Every line of the data that contains the string "against" must be copied.
### INPUT RECORDS
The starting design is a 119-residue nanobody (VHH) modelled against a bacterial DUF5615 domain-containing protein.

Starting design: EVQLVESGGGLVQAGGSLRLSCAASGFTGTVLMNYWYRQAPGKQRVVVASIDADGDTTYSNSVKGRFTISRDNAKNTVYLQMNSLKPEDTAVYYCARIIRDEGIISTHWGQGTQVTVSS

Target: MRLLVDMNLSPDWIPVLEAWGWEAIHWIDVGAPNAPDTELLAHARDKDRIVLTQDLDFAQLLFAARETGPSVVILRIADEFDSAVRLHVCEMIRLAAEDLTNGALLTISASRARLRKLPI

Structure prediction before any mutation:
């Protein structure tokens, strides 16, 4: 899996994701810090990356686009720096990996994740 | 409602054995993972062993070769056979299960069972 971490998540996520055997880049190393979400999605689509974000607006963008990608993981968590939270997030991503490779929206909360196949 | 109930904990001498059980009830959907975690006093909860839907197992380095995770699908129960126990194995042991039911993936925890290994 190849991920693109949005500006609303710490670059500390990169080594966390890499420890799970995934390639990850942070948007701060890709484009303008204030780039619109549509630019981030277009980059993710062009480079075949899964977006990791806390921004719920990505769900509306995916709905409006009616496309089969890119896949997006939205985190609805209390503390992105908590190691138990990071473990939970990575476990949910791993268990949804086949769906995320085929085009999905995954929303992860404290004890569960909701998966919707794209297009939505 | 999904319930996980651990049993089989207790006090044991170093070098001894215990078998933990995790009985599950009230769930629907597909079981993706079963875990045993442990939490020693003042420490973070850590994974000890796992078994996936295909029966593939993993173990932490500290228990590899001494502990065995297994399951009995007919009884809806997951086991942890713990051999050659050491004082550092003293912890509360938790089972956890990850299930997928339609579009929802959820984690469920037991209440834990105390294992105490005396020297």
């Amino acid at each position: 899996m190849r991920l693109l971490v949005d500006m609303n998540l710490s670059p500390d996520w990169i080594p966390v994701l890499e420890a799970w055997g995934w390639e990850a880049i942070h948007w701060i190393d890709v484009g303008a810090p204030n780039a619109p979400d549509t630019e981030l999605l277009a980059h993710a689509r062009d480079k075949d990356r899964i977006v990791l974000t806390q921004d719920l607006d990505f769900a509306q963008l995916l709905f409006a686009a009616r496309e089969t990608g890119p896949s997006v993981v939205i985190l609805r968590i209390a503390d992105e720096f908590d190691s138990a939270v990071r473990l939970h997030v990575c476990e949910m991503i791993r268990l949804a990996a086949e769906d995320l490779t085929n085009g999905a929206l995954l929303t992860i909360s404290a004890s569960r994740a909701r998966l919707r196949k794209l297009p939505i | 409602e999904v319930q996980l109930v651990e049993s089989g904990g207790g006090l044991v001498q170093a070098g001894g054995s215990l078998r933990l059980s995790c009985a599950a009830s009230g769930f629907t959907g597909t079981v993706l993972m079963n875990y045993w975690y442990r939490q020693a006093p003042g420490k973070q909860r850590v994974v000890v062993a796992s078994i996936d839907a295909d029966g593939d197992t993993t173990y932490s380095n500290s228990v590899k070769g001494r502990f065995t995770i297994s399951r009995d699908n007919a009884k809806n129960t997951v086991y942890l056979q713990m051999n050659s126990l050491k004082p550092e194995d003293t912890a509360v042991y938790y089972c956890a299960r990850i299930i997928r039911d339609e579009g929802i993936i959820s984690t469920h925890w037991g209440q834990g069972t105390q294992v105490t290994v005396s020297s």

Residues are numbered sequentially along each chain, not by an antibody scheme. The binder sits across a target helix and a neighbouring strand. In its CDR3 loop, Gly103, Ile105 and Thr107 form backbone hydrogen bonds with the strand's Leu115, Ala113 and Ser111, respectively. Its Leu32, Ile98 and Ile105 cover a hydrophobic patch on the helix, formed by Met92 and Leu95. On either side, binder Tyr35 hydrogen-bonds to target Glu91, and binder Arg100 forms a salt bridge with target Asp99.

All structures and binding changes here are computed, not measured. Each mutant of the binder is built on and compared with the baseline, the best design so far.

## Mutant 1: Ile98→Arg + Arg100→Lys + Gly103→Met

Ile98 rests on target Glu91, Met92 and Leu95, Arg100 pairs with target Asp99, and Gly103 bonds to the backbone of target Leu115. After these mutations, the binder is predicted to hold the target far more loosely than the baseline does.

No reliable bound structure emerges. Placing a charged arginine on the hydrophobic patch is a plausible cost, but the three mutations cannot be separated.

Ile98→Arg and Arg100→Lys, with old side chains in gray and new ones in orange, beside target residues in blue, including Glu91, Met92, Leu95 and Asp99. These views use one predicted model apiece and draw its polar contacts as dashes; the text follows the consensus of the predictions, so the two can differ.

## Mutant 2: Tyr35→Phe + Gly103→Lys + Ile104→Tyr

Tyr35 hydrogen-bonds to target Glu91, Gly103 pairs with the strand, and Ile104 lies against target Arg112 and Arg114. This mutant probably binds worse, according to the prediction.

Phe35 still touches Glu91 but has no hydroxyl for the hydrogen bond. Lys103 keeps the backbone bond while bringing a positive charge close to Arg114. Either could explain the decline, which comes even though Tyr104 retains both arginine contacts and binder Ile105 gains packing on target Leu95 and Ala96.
######
TASK RESPONSE:
The starting design is a 119-residue nanobody (VHH) modelled against a bacterial DUF5615 domain-containing protein.
Tyr35 hydrogen-bonds to target Glu91, Gly103 pairs with the strand, and Ile104 lies against target Arg112 and Arg114. This mutant probably binds worse, according to the prediction.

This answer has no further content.